3) more description is needed about how GSEA was conducted to identify correlation of microbes with gene sets, why count is reported (Figure 8) rather than the enrichment scores (more common metrics) and the text within Figure 9 are incomprehensible.

4) it is unclear what methods were used to classify signatures/pathways and generate findings shown in Figure 10.

Minor issues:

1) The authors stated in the Materials & Methods that from 528 HNSCC primary tumor samples, 449 and 443 samples were analysed for differential abundance of bacteria and fungi, respectively. However, the total number of samples in cohort no.2 ("99 HPV+ cancer samples and 427 HPV- cancer samples") do not match 528, 449 nor 443.
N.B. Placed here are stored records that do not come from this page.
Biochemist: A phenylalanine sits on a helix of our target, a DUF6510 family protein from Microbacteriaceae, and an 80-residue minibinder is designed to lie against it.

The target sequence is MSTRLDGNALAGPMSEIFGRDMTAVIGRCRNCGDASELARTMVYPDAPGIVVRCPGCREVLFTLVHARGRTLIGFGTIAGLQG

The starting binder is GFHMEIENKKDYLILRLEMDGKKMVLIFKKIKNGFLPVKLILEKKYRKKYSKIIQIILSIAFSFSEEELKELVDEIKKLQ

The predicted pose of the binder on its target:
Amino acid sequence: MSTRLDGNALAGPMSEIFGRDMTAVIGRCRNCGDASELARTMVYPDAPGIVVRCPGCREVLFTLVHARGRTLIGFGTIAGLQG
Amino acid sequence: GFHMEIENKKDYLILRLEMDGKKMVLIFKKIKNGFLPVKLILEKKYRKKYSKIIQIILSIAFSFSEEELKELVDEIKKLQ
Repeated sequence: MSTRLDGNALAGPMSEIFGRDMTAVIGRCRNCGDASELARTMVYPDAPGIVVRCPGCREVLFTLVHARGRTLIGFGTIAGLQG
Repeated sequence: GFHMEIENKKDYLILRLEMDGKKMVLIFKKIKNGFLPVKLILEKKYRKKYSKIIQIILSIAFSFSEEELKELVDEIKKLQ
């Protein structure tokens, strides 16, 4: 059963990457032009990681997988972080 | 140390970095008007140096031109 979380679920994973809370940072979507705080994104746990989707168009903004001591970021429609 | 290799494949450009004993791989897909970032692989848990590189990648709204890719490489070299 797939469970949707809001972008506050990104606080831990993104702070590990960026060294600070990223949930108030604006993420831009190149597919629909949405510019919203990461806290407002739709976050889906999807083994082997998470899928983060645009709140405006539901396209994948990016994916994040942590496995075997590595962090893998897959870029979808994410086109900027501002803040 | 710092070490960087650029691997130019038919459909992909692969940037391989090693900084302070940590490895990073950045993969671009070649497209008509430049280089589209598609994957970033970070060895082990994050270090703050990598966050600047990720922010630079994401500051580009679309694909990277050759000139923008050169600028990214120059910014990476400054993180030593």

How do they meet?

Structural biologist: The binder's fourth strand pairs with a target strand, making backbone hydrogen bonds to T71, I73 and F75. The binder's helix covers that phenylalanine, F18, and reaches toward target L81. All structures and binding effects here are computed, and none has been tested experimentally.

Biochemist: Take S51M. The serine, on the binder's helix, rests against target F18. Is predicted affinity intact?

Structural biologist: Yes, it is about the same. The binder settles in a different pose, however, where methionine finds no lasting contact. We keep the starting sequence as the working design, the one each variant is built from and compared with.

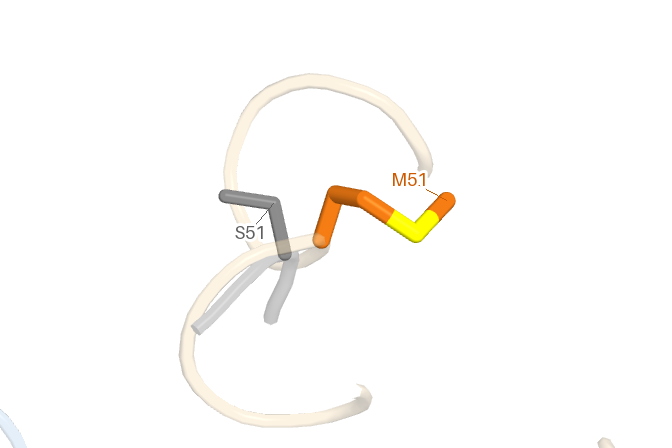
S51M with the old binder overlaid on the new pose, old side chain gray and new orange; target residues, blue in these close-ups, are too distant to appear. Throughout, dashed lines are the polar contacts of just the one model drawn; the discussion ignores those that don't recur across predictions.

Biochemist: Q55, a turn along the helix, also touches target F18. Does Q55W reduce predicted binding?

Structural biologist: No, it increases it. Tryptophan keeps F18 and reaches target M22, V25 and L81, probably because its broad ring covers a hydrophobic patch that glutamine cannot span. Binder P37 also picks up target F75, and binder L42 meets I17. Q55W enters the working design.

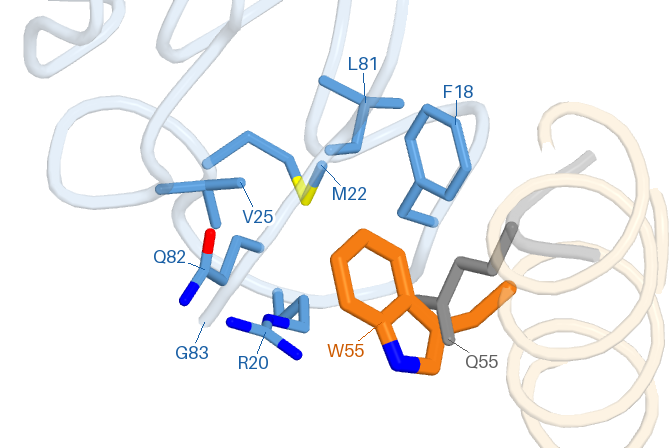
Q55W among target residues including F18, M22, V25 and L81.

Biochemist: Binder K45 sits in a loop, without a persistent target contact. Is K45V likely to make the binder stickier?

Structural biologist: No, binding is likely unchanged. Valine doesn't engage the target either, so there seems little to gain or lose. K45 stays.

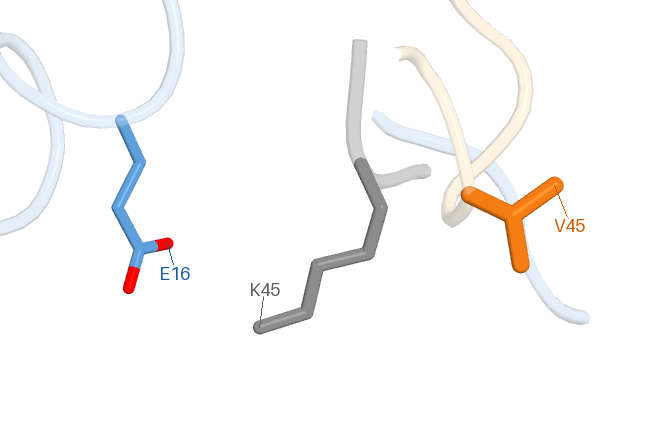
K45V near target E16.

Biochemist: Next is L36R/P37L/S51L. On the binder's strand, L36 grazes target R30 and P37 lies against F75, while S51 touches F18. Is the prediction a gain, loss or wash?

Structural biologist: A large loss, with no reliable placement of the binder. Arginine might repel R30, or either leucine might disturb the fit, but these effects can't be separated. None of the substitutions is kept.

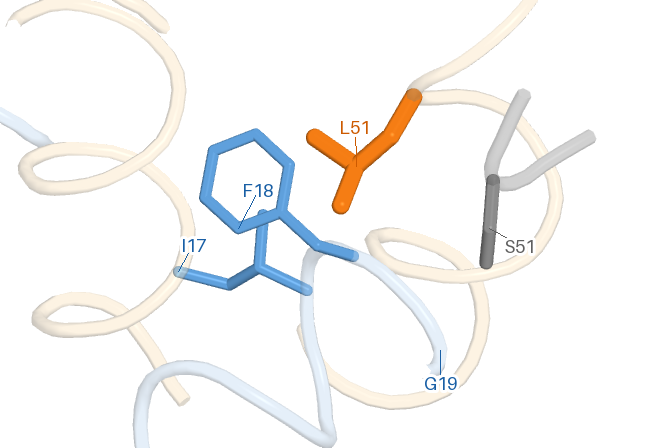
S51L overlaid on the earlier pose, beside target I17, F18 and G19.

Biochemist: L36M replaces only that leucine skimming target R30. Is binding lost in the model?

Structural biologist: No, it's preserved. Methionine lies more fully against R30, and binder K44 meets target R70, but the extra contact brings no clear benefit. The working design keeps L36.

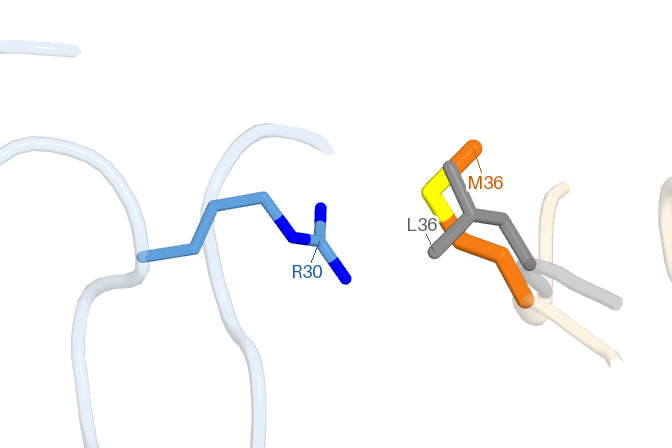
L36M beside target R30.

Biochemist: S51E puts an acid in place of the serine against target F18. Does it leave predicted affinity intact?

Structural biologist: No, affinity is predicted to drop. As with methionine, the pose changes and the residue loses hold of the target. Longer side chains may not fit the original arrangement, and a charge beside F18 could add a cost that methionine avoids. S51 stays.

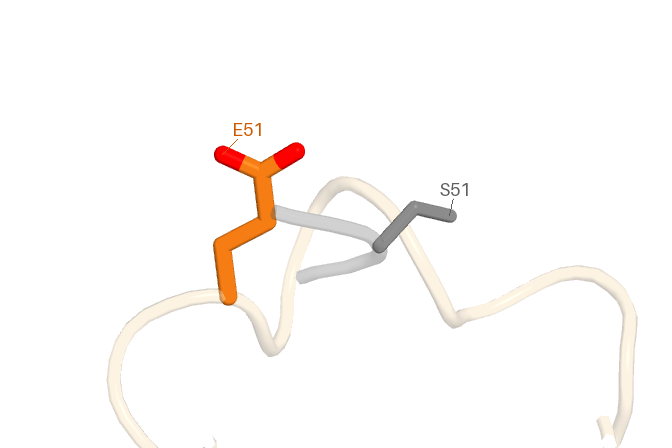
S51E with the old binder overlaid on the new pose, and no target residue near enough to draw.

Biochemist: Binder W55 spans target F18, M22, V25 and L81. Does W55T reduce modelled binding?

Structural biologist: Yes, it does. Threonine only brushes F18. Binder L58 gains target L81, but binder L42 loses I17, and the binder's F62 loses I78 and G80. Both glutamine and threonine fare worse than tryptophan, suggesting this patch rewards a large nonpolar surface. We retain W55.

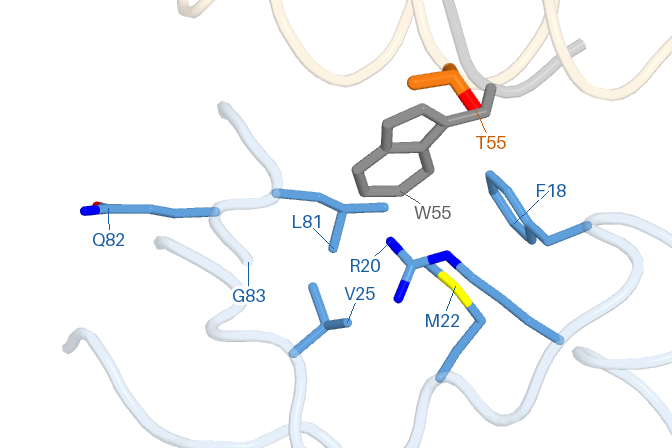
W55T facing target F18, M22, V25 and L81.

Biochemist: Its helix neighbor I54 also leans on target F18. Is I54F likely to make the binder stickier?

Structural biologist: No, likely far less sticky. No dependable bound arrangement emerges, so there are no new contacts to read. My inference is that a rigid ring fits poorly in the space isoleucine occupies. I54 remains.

2) the numbers of microbes mentioned in the text (line 156 to 163, 170 to 171, 180 to 183, line 224 to 226) do not match the ones shown in Figure 3, Figure 4 and Figure 5.

3) The labels on the axis of each box plot in Figure 3 and Figure 4 are too small for readers to deduce the levels of abundance and the extent of differences among groups.
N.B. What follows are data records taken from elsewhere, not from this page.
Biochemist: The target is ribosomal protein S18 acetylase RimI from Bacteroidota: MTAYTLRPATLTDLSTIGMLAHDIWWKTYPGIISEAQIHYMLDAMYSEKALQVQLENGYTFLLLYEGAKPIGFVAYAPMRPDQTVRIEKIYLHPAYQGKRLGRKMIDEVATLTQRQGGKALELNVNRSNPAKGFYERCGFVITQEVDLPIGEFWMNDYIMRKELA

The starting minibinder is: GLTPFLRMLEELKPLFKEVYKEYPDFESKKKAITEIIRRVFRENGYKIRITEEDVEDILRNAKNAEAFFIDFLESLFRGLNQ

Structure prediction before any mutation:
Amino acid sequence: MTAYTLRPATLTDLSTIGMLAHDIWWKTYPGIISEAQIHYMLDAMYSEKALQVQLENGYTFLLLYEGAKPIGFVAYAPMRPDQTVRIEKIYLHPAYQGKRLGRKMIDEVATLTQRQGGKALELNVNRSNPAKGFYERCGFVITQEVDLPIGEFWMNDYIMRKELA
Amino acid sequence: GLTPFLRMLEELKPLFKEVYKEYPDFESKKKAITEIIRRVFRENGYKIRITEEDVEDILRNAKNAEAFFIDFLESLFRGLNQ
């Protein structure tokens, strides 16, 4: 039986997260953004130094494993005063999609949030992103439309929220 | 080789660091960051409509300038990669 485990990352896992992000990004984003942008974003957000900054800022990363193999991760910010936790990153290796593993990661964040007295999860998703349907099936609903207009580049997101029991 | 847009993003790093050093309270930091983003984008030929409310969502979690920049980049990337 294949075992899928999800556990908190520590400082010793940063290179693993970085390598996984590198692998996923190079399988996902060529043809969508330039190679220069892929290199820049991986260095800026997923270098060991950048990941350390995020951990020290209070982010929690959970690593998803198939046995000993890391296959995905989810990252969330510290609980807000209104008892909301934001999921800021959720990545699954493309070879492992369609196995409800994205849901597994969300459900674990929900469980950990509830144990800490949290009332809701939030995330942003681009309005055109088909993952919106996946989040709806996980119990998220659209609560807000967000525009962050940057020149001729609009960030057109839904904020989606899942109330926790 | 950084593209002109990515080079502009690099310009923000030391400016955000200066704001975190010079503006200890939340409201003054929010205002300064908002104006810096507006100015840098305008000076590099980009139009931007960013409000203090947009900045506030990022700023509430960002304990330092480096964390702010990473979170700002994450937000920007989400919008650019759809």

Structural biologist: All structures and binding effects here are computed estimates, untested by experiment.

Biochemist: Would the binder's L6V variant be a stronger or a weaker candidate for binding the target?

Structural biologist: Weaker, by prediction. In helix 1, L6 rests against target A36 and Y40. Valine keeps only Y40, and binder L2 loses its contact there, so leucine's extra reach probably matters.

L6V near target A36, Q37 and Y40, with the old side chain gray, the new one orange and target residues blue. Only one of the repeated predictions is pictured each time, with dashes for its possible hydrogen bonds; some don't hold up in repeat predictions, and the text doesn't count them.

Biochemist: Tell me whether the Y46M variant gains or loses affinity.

4) Please clarify in the Materials and Methods regarding group comparison made to generate the results of "Dysregulated in HPV+ HNPCC non-smokers" shown in Figure 6.

 

Author Response

Please see the point-by-point response below.
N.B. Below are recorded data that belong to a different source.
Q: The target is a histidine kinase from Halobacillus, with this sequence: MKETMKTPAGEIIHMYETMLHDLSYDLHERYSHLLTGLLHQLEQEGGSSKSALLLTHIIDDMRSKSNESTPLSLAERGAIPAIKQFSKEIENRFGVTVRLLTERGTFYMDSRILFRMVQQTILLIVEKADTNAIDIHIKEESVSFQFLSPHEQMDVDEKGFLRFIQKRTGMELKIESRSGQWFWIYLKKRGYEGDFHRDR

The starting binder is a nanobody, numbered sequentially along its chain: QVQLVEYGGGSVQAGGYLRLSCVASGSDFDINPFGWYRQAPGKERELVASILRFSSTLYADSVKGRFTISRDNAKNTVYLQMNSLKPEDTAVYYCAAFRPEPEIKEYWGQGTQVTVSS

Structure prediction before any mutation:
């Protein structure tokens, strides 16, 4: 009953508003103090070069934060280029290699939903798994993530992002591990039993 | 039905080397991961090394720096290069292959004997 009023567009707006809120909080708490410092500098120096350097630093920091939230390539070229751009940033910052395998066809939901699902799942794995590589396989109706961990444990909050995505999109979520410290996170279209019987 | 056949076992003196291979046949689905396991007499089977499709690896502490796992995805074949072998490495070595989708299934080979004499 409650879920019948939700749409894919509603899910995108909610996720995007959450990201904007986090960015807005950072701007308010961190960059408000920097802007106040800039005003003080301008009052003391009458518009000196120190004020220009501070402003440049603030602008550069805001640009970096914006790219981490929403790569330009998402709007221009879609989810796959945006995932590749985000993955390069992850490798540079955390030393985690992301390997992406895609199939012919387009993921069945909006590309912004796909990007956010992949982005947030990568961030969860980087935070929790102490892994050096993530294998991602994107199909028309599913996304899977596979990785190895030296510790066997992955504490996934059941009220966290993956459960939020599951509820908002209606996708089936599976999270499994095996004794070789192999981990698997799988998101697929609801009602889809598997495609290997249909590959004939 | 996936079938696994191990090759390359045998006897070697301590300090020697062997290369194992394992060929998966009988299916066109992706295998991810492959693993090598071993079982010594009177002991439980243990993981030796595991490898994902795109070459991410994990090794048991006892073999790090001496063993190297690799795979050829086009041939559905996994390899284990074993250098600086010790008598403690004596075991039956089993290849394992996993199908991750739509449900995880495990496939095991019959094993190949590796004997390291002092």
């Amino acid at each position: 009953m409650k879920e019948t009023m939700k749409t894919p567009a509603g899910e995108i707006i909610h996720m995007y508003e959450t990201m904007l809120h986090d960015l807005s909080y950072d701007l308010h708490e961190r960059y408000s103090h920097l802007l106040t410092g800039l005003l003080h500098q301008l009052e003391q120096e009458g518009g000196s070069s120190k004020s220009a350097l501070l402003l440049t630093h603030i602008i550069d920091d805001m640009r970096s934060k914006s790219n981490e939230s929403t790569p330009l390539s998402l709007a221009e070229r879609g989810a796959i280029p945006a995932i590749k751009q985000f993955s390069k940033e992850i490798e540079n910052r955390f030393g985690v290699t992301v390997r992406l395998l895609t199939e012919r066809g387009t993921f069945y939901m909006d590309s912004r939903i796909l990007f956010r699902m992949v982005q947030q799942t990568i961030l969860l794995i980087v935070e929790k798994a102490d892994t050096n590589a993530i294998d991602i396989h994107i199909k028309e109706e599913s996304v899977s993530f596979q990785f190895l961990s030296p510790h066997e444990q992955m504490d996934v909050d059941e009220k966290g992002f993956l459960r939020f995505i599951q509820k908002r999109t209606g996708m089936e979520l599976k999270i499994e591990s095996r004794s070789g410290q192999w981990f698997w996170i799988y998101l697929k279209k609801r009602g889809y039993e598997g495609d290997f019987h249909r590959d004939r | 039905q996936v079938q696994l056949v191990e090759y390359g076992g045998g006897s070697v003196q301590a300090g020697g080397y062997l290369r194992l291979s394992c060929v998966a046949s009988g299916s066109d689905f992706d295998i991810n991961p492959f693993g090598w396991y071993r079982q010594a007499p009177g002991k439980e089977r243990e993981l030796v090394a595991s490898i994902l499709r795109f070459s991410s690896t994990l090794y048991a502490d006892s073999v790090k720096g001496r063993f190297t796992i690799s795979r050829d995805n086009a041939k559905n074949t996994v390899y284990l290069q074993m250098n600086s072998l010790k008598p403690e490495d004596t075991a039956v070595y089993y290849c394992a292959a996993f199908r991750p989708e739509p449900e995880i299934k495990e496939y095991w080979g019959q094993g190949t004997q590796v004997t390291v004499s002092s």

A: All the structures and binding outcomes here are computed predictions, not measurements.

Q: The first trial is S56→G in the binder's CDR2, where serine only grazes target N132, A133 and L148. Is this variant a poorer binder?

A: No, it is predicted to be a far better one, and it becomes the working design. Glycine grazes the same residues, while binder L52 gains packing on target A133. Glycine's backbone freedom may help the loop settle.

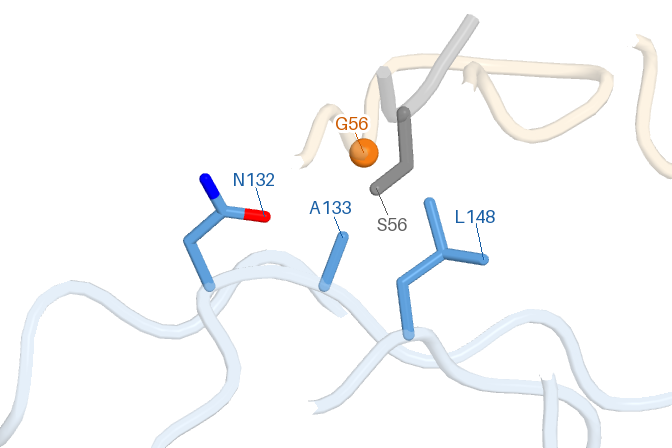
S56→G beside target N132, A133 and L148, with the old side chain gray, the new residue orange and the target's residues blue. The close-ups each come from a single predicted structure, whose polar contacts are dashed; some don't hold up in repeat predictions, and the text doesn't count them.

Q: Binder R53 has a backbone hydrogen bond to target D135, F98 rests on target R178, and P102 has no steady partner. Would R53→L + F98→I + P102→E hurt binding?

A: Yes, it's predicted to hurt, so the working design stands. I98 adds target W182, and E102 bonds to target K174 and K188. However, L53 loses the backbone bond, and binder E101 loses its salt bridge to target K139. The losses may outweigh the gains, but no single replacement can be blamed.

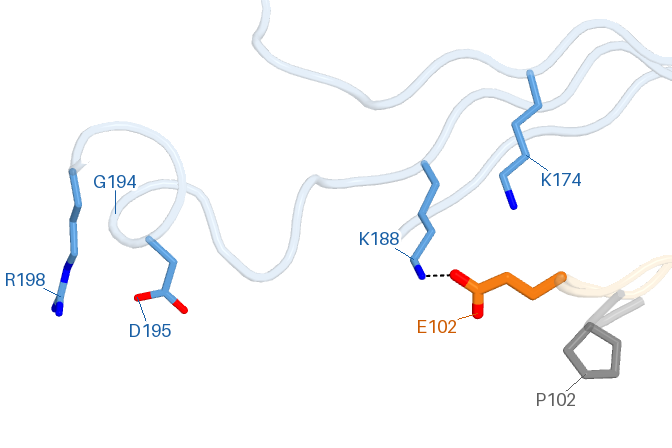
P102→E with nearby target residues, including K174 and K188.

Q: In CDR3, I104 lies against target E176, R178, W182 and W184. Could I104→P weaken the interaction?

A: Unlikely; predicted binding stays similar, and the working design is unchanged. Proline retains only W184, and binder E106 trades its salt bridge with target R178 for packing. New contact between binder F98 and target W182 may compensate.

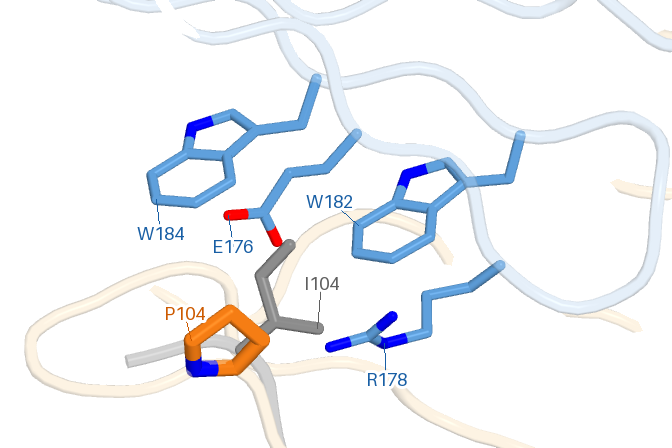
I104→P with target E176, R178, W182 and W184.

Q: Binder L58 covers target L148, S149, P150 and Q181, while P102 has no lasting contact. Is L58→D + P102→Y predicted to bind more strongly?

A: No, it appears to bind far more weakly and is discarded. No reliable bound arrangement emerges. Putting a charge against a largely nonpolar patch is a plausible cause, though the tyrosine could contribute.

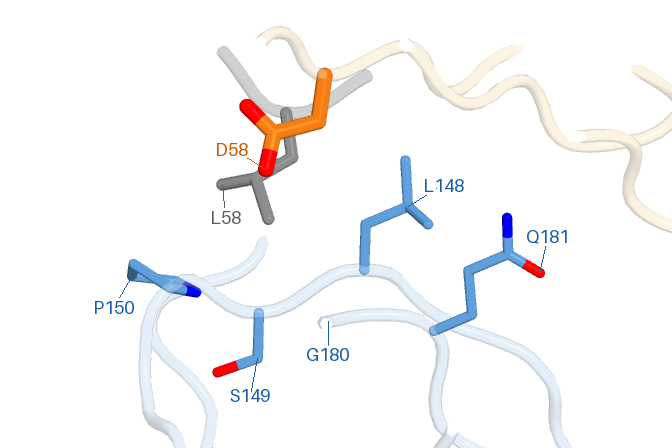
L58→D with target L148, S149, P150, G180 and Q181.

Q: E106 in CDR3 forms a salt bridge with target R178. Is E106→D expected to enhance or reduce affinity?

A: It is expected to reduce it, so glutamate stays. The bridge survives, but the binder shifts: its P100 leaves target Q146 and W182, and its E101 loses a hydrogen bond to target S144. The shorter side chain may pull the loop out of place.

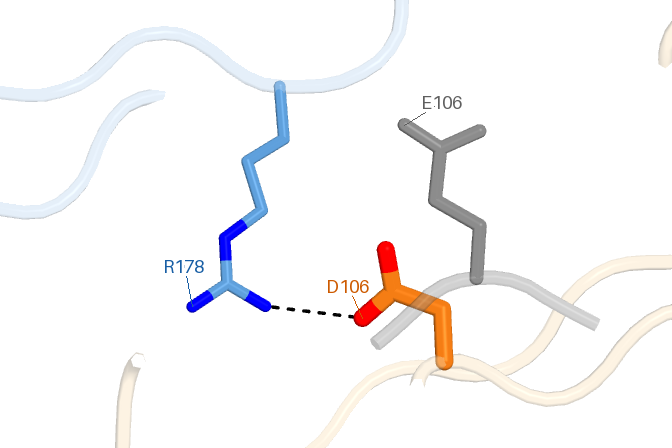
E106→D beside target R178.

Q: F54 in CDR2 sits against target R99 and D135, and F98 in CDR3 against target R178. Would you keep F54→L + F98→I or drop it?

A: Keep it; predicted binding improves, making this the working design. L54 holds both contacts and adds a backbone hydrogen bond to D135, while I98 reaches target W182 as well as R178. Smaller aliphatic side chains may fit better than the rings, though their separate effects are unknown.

Author Response File: Author Response.docx

Reviewer 2 Report

The paper ijms-1938829 by Chakladar et al reports findings from analyses of the well-known TCGA data focusing on extracting raw whole transcriptome RNA-sequencing data for analyzing microbial contamination or presence of microbial RNA in the samples. They report that the intratumor microbiome is characterized by HPV, smoking and alcohol etiologies in head and neck squamous cell carcinoma. However, there are a number of inaccuracies as the authors report classification of HNSCC into cohorts (HPV+ tumor samples, HPV- tumor samples, HPV- smokers, HPV- nonsmokers, heavy drinkers, and non-drinkers) probably based on categories provided by TCGA but ignoring substantial overlap and uncertainty in these classifications. Localization of the primary HNSCC either in larynx, hypopharynx, oropharynx or the oral cavity is relevant for metastasis, treatment and outcome. Age at diagnosis, sex, etc. are ignored by the authors but may have impact on distibution of risk factor profiles. Treatment modalities etc. pay attention to characteristics of the individual patient. Survival of patients should be analyzed as time-dependent data by Kaplan-Meier curves and Cox proportional hazard models, and not by using the Kruskal-Wallis test for survival status reported for variable follow-up time. Looking at the multitude of data derived from RNA-seq and the multitude of variables analyzed, corrections for multiple testing are required, and a p value <0.05 as threshold for significant findings is inappropriate.

Some of the Figures are not readable. The paper is not ready for publication and requires major revisions and reanalysis.

Author Response

Please see the point-by-point response below.